The Trauma of Securing a Code Signing Certificate - The Government of India needs to Intervene against hegemony of MNCs


A boutique Indian cyber security firm (a proprietorship) just went through a nightmarish experience with an MNC when it sought to secure a Code Signing Certificate (CSC). The MNC simply refused to recognise several valid documents issued by the Government of India.

The Indian firm has a GST registration, a MSME registration and has over the last few years continuously offered protection against cyber security threats to over a dozen blue chip firms in the Banking & Financial Services Sector. Most of the firm’s business is repeat business on an annual subscription model.

The firm wrote a small executable which can dig into viruses on hard disks and wanted a secure a code signing certificate in this connection.

The first code signing vendor said that they can only issue a certificate to a company incorporated with the Ministry of Company Affairs and thus rejected the application. Fortunately, no application fee has been paid and the matter ended there.

A second vendor was approached, an application was filed on a website and a fee of approximately US $ 200 paid. Then the nightmare started. The firm received a verification email seeking to know if it were a private limited company. It said that it was a proprietorship, with a GST and MSME registration, and even offered to show the Purchase Orders (POs) from clients in order to prove its legitimacy. However, the vendor was firm and said that it could only issue a certificate to a Private Limited firm. When a refund was sought, there was no reply.

The vendor then said that GST and MSME registrations were not acceptable and sought alternative verification. This involved securing a landline, a certification from the firm’s CA about its existence as a registered and genuine entity, CA’s certification of physical location at the same place as the landline, Aadhar card photocopy (front and back), and also a selfie with the front and back display of the Aadhar card.

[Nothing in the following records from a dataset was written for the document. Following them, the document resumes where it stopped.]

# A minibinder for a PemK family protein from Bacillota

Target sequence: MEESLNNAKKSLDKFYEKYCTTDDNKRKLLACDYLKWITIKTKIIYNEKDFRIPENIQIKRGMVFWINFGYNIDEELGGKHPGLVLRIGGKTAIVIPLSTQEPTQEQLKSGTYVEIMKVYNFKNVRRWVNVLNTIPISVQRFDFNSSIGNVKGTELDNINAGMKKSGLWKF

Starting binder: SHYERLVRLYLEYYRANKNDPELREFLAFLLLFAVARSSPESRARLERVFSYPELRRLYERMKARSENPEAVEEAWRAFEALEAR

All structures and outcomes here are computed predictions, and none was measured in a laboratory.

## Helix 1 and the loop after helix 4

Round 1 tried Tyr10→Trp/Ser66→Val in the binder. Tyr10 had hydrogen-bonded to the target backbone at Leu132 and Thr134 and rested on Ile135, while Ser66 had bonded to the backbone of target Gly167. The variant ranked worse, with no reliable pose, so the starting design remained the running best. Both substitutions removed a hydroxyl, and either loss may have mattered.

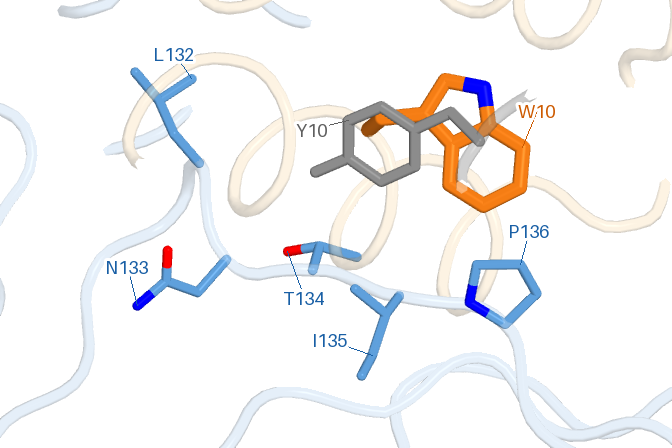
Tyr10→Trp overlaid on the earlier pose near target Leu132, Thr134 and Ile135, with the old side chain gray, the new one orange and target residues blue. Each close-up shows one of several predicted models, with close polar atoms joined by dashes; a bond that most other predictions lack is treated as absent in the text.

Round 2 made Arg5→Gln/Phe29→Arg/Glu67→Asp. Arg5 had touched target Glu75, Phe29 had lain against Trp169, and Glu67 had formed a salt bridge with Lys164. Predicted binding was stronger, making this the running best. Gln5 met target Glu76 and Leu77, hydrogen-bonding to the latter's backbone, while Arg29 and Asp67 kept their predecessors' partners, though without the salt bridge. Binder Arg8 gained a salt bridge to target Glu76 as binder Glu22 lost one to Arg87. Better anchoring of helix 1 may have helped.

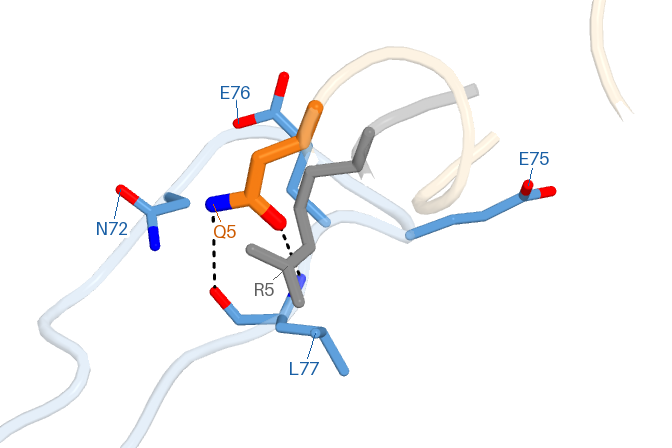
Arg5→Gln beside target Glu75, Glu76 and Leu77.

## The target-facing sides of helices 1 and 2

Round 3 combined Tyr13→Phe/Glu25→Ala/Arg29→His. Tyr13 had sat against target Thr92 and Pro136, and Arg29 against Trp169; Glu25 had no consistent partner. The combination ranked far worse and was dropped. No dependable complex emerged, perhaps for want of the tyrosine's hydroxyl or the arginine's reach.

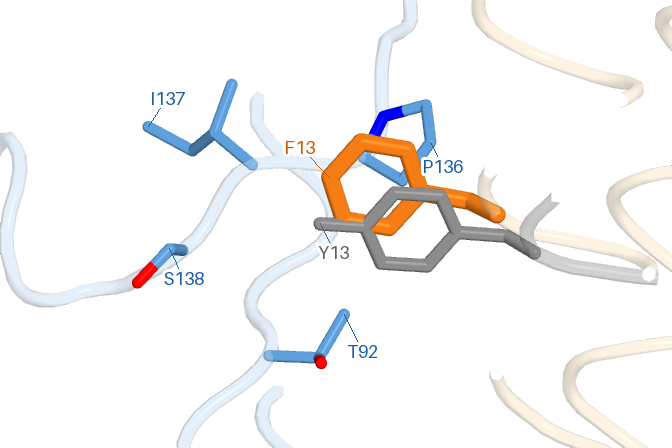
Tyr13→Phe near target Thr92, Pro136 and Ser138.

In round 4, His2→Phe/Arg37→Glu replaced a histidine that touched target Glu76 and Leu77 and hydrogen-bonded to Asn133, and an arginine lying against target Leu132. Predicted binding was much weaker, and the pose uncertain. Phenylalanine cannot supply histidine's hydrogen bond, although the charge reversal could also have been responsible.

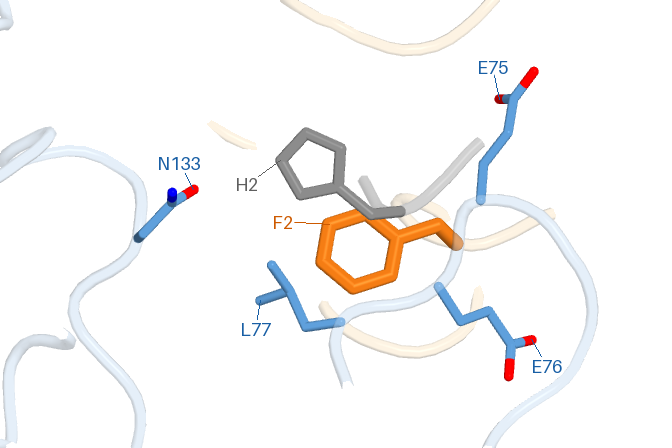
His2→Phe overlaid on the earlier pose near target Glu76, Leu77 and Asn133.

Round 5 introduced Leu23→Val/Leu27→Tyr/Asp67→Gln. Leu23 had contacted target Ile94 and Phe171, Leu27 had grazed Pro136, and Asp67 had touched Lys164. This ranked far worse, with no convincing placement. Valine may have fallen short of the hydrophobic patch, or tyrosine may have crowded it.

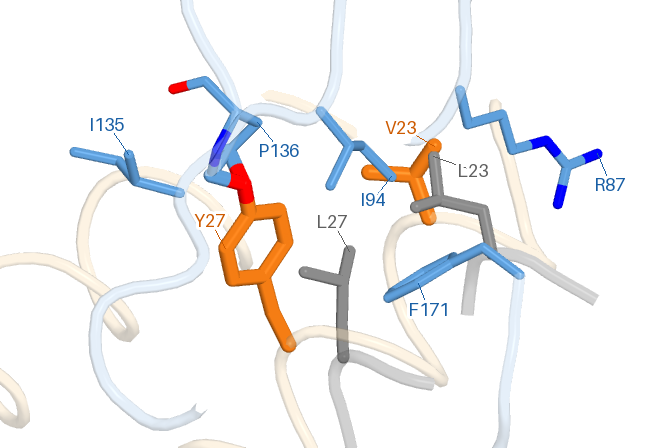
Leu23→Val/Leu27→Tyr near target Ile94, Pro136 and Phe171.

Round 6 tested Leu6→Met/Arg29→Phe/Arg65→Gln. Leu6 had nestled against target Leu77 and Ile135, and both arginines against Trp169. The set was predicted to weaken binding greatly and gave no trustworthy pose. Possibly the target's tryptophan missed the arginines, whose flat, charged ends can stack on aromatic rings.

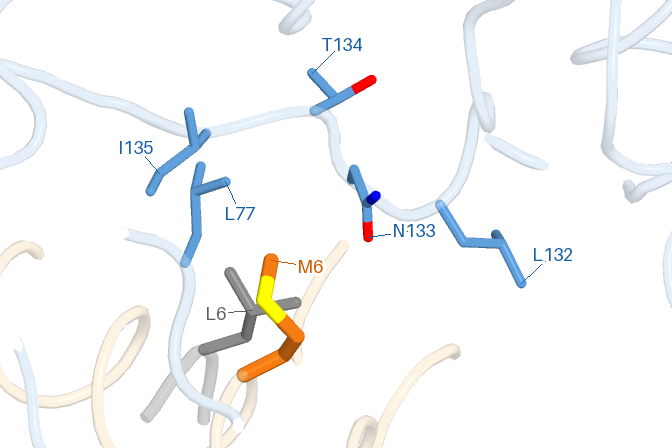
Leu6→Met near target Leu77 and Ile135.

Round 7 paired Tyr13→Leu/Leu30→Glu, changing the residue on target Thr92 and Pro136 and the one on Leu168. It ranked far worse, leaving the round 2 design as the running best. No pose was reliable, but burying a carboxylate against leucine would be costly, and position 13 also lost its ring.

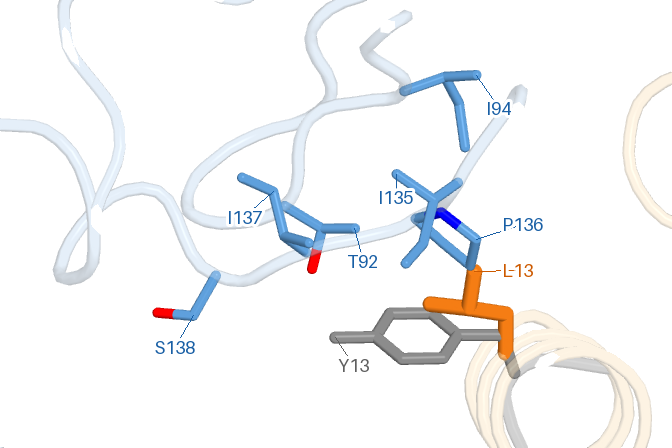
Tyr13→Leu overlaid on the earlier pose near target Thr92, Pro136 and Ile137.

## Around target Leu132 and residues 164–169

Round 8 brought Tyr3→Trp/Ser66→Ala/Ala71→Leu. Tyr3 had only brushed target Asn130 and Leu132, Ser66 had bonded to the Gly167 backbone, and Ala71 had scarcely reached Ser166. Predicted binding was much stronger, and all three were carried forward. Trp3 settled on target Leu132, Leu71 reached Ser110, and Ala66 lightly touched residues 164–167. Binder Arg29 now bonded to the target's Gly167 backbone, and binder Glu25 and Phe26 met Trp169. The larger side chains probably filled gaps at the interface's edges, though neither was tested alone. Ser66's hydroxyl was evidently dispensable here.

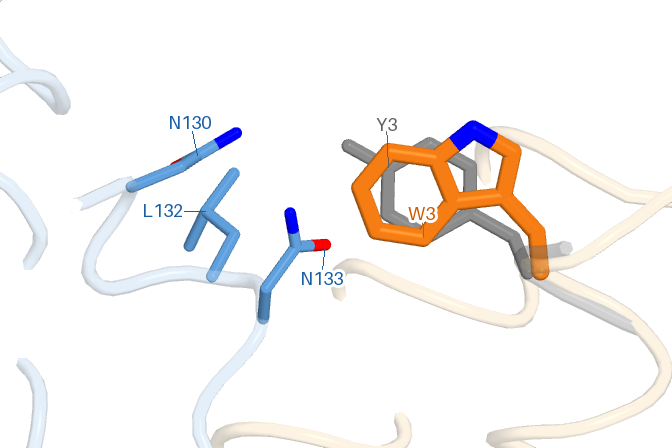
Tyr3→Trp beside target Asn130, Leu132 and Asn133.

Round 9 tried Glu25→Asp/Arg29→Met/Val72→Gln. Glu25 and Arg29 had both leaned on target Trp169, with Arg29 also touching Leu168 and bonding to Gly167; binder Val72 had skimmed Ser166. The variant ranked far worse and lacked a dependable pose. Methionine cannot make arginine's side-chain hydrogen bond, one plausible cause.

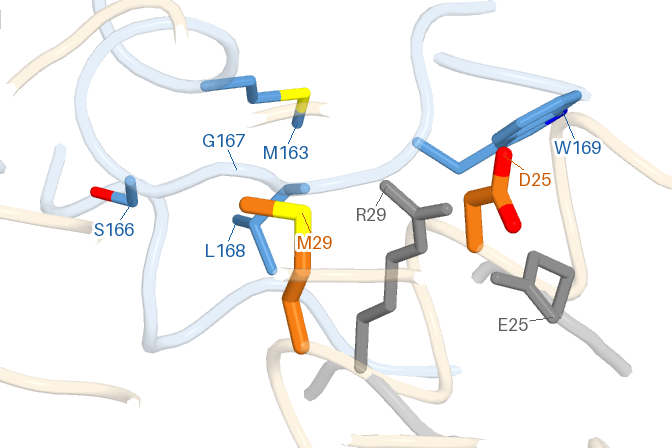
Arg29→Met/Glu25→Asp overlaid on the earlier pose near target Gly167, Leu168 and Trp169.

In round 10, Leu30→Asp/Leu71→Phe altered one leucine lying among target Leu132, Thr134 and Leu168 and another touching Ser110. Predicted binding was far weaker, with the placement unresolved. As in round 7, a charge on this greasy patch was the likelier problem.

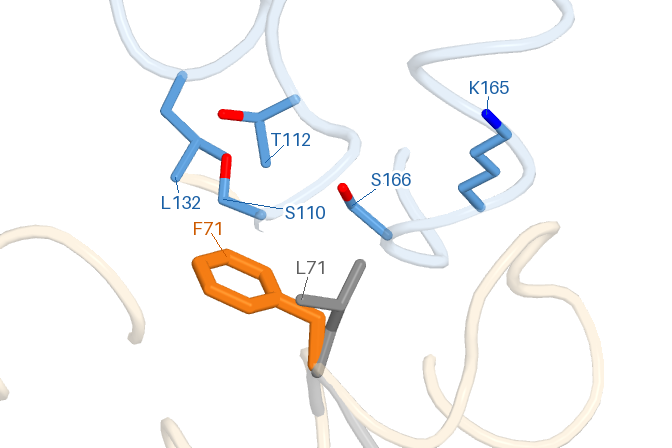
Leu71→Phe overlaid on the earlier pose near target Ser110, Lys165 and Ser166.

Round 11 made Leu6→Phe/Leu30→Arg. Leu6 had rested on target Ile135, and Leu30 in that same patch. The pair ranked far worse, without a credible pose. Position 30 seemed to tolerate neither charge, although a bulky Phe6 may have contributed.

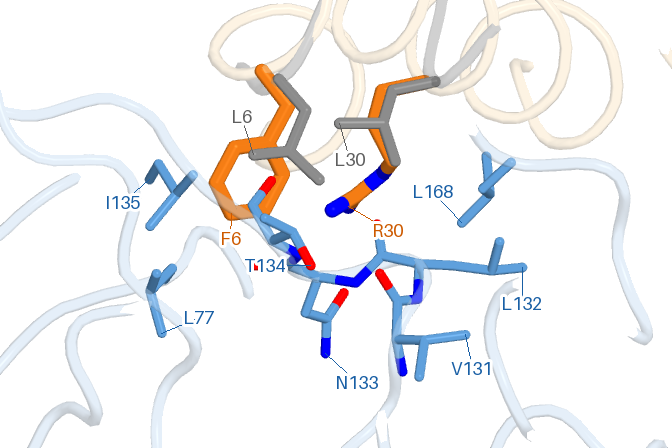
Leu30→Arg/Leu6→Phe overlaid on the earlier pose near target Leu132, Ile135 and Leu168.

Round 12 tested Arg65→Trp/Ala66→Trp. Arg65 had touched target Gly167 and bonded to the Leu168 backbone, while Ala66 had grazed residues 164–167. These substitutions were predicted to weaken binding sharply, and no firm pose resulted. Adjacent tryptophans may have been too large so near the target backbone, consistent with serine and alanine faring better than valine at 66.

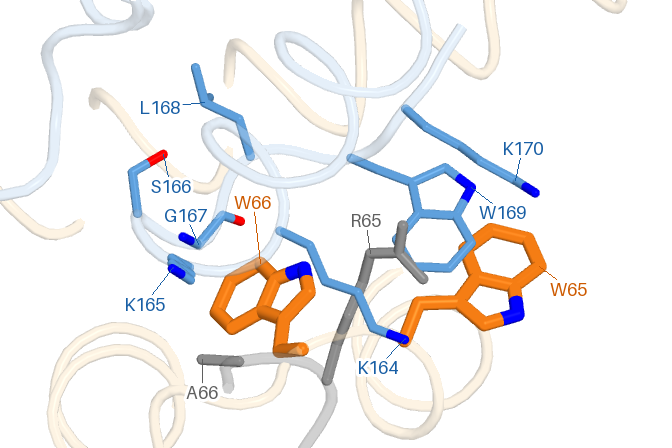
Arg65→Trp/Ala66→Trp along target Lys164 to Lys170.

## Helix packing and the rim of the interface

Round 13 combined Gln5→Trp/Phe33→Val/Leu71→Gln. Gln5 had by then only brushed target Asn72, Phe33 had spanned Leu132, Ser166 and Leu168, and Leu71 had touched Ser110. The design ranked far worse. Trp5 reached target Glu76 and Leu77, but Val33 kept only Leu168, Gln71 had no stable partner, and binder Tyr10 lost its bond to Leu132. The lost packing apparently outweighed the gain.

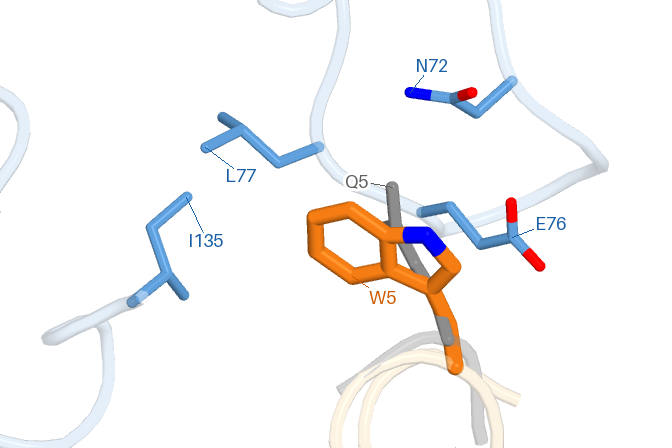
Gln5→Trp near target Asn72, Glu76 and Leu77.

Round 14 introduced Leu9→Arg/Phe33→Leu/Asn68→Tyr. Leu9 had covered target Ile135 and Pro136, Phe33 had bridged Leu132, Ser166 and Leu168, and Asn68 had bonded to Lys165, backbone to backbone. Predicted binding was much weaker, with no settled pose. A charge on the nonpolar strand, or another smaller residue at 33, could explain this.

Further, the firm’s representative was required to be at the landline location to receive a call which proved to be a complication because of the lockdown. Finally, the CA himself had to go through a verification process.

This whole experience highlights the importance of a intervention by the Government of India in the area of code signing certification and a localisation of the same. Otherwise MNCs will end up controlling the process, with the power to even disregard official registrations issued by the Government of India.